MP Harriet Harman warns against '50 Shades' murder defence

Image source, Family handout
Image caption,
Natalie Connolly was killed by her partner John Broadhurst who engaged her in "rough sex"

Labour's former minister for women has called for a review of a killer's sentence who was jailed for his girlfriend's manslaughter.

Multi-millionaire John Broadhurst was jailed for less than four years for killing Natalie Connolly after engaging in "rough sex" at their home in Kinver.

Labour MP Harriet Harman called it the "50 Shades of Grey defence", whereby men claim women asked for violence.

"We cannot have a situation where men kill women and blame them," she said.

Image source, PA
Image caption,
John Broadhurst admitted manslaughter by gross negligence which was accepted in place of his original murder charge

"No man will ever be accused of murder again if he can always say, 'yes she's injured, she wanted it'," the MP for Camberwell and Peckham told BBC Woman's Hour.

"She will never be able to say, 'no I didn't' because he's killed her and therefore she hasn't got a voice."

Ms Harman has written to the attorney general to look at whether Broadhurst's sentencing was too "lenient".

The attorney general said he was already looking at the case after a submission by a member of the public and he has 28 days to decide whether to send the case to the Court of Appeal.

Image caption,
Harriet Harman said Broadhurst "besmirched" his girlfriend's reputation "to get a light sentence"

Broadhurst, who was initially charged with murder, claimed the 26-year-old mother-of-one was injured as a result of consensual sexual activity fuelled by alcohol and drugs.

The CPS changed the charge to manslaughter during the trial when there ceased to be a "realistic prospect of conviction".

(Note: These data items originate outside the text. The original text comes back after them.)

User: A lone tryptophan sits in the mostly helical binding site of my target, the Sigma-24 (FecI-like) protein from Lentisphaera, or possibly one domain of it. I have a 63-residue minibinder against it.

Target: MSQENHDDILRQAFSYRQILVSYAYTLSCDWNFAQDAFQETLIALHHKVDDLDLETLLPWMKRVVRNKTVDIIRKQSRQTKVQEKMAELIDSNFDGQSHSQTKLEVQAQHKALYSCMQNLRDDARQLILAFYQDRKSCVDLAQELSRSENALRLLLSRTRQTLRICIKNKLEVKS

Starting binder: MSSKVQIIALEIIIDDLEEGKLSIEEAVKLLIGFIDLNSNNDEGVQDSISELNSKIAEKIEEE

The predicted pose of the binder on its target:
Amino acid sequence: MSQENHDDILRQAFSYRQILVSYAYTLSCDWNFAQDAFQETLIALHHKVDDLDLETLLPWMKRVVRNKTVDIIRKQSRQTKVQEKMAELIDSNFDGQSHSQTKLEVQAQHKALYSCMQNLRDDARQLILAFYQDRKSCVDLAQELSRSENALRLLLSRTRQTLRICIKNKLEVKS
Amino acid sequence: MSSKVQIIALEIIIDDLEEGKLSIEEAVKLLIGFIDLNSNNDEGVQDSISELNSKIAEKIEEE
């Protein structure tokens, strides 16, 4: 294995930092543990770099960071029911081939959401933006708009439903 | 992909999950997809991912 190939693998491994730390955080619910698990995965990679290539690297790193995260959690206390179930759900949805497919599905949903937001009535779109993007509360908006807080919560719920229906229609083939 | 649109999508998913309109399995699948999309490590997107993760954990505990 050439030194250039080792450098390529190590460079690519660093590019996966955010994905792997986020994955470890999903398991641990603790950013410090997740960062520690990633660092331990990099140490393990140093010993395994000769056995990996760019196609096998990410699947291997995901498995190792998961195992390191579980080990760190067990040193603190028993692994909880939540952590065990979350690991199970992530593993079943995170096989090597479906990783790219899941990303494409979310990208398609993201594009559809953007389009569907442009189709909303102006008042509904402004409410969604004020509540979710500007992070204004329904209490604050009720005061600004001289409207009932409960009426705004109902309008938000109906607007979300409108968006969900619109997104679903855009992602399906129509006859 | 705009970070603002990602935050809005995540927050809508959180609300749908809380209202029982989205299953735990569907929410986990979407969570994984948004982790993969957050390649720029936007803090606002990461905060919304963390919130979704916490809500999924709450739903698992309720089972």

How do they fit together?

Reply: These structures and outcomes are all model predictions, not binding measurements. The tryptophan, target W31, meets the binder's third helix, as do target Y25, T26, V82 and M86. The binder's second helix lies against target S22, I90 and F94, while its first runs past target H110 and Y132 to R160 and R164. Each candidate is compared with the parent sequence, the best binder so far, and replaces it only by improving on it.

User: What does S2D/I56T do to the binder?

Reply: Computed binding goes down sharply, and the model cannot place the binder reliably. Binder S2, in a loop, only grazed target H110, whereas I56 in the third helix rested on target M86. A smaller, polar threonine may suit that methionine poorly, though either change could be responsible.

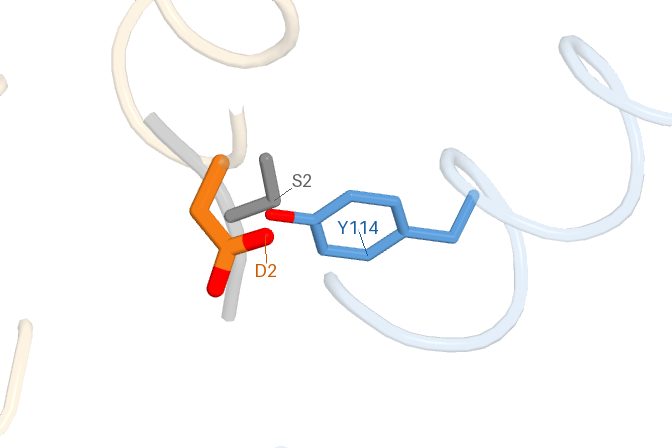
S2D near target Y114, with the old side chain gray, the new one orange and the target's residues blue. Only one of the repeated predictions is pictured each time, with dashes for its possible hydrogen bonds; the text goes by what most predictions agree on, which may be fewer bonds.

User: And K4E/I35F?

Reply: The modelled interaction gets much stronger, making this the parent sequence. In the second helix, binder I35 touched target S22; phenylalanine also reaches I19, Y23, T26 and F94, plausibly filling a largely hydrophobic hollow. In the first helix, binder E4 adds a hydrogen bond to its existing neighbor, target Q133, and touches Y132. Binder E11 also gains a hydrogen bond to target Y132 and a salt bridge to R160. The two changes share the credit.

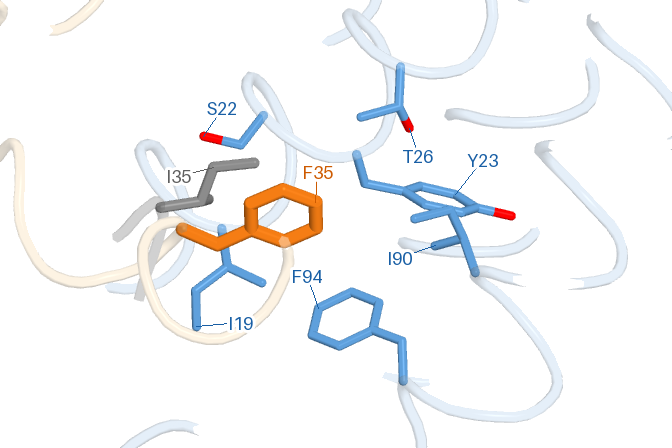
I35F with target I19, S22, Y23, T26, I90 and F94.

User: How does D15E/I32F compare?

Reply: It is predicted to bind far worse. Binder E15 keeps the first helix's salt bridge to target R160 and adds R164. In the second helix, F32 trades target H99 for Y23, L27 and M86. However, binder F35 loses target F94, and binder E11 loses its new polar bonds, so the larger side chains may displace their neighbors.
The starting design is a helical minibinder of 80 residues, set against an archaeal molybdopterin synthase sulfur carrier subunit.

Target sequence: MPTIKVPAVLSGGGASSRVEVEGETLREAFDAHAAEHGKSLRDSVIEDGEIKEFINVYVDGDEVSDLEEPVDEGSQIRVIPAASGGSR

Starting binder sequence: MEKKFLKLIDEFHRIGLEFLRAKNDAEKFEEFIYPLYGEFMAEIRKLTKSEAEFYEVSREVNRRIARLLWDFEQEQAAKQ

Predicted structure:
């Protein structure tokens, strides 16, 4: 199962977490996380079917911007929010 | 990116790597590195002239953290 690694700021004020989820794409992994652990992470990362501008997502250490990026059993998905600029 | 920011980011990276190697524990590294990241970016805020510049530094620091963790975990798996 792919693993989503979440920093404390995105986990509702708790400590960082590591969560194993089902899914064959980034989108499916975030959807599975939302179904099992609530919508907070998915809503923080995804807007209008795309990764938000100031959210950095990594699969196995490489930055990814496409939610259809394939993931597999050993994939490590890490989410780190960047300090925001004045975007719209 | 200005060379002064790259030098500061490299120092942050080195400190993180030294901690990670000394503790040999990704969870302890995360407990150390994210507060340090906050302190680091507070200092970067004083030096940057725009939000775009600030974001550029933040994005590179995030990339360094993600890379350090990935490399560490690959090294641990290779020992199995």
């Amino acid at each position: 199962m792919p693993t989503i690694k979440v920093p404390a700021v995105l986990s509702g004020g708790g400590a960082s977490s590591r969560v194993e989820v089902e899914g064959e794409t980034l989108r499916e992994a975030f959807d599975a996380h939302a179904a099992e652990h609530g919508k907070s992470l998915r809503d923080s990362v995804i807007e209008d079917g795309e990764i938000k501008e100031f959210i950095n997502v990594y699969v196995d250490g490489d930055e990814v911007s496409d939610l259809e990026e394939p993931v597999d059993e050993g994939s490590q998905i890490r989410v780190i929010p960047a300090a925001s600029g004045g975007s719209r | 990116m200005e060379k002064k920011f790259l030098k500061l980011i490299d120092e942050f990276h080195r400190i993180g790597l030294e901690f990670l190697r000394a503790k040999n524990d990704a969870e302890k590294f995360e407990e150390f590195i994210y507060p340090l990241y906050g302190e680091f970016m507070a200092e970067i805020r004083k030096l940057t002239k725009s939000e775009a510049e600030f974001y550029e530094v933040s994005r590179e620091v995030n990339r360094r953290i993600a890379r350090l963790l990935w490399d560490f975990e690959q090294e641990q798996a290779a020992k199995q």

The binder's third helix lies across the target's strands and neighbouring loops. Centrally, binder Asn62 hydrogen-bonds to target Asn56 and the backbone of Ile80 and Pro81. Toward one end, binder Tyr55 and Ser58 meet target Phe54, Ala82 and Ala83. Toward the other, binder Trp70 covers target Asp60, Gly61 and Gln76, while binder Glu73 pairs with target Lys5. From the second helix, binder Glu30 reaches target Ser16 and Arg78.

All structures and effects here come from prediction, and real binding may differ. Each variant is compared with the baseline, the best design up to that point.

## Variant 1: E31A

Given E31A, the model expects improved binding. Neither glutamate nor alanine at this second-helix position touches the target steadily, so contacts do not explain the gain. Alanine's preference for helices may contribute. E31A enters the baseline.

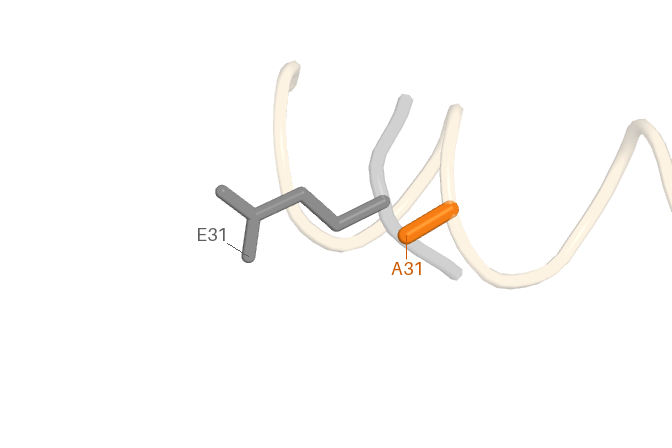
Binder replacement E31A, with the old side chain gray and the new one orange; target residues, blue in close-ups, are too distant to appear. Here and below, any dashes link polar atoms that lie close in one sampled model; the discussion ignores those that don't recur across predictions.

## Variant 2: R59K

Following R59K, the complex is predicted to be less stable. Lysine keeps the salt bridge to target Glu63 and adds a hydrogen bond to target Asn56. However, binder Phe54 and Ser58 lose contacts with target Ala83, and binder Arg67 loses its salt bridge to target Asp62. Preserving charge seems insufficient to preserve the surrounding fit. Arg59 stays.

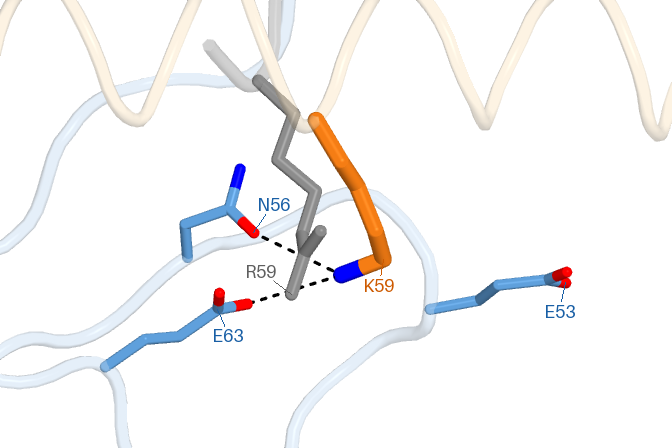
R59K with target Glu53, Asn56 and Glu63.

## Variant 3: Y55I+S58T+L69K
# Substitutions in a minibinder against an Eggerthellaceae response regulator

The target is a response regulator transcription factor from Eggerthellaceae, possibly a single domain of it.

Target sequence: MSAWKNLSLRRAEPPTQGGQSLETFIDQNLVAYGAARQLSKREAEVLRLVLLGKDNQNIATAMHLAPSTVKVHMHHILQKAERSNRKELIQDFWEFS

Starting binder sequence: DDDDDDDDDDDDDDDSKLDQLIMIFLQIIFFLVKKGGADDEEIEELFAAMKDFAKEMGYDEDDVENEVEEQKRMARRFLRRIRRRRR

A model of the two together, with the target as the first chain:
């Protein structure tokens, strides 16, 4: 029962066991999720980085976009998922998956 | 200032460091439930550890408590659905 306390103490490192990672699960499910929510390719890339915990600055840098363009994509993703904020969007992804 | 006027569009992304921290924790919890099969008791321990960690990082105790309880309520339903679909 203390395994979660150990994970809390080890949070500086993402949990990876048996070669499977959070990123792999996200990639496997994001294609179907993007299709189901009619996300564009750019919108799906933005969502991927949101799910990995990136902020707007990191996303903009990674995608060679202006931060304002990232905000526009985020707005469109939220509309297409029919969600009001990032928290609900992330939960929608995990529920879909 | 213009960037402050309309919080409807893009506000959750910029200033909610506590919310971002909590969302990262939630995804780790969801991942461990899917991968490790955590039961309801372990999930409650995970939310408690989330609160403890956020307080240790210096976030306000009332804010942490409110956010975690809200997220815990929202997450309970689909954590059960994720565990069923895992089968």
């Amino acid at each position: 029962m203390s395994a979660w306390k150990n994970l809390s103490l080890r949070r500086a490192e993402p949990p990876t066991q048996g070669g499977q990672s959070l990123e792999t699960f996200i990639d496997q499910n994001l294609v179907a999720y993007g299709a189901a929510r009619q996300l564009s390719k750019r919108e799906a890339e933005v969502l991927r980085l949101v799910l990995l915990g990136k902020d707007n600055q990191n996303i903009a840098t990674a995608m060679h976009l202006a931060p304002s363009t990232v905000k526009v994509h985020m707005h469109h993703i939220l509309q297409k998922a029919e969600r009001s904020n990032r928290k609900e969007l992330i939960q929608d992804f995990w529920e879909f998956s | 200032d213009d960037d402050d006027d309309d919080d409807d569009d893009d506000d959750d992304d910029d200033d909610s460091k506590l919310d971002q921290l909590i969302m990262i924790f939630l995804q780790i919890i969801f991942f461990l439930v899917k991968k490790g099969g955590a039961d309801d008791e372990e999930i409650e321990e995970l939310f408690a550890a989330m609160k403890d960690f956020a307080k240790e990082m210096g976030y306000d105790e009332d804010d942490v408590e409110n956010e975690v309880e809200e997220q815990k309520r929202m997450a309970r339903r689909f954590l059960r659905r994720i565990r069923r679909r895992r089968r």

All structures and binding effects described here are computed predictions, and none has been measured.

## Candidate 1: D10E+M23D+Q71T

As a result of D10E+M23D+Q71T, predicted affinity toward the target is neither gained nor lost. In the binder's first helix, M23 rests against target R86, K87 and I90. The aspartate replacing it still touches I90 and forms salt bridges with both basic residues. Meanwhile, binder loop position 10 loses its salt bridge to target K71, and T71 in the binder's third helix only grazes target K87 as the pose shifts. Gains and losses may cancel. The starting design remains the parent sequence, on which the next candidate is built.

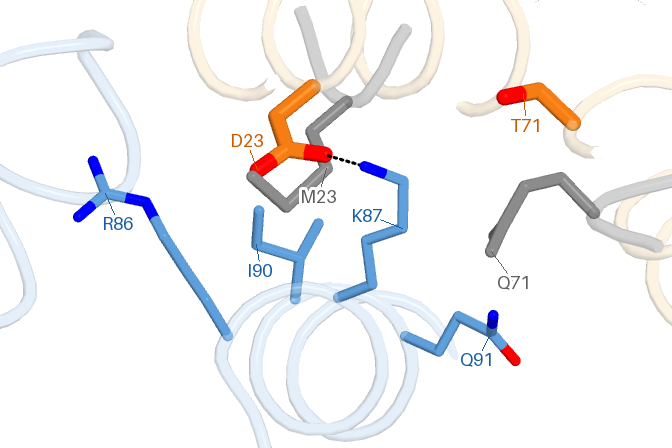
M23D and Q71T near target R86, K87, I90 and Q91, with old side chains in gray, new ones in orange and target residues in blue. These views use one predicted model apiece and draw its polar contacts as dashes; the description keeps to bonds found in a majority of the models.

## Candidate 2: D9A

Ms Harman said the defence was "ominous" as the offender "cannot be contradicted when he says she [the victim] wanted it".

The MP was criticised by barristers on social media including author 'The Secret Barrister' who suggested she "obtain the full facts" before forming an opinion on the sentence.

Ms Harman admitted she had not been in court, but said she had spoken to Ms Connolly's family and read reports of the case.

Ms Connolly's family described Broadhurst as "callous", "disrespectful", and "heartless".

"He has never publicly apologised or shown any remorse for the cruel way in which he left my daughter."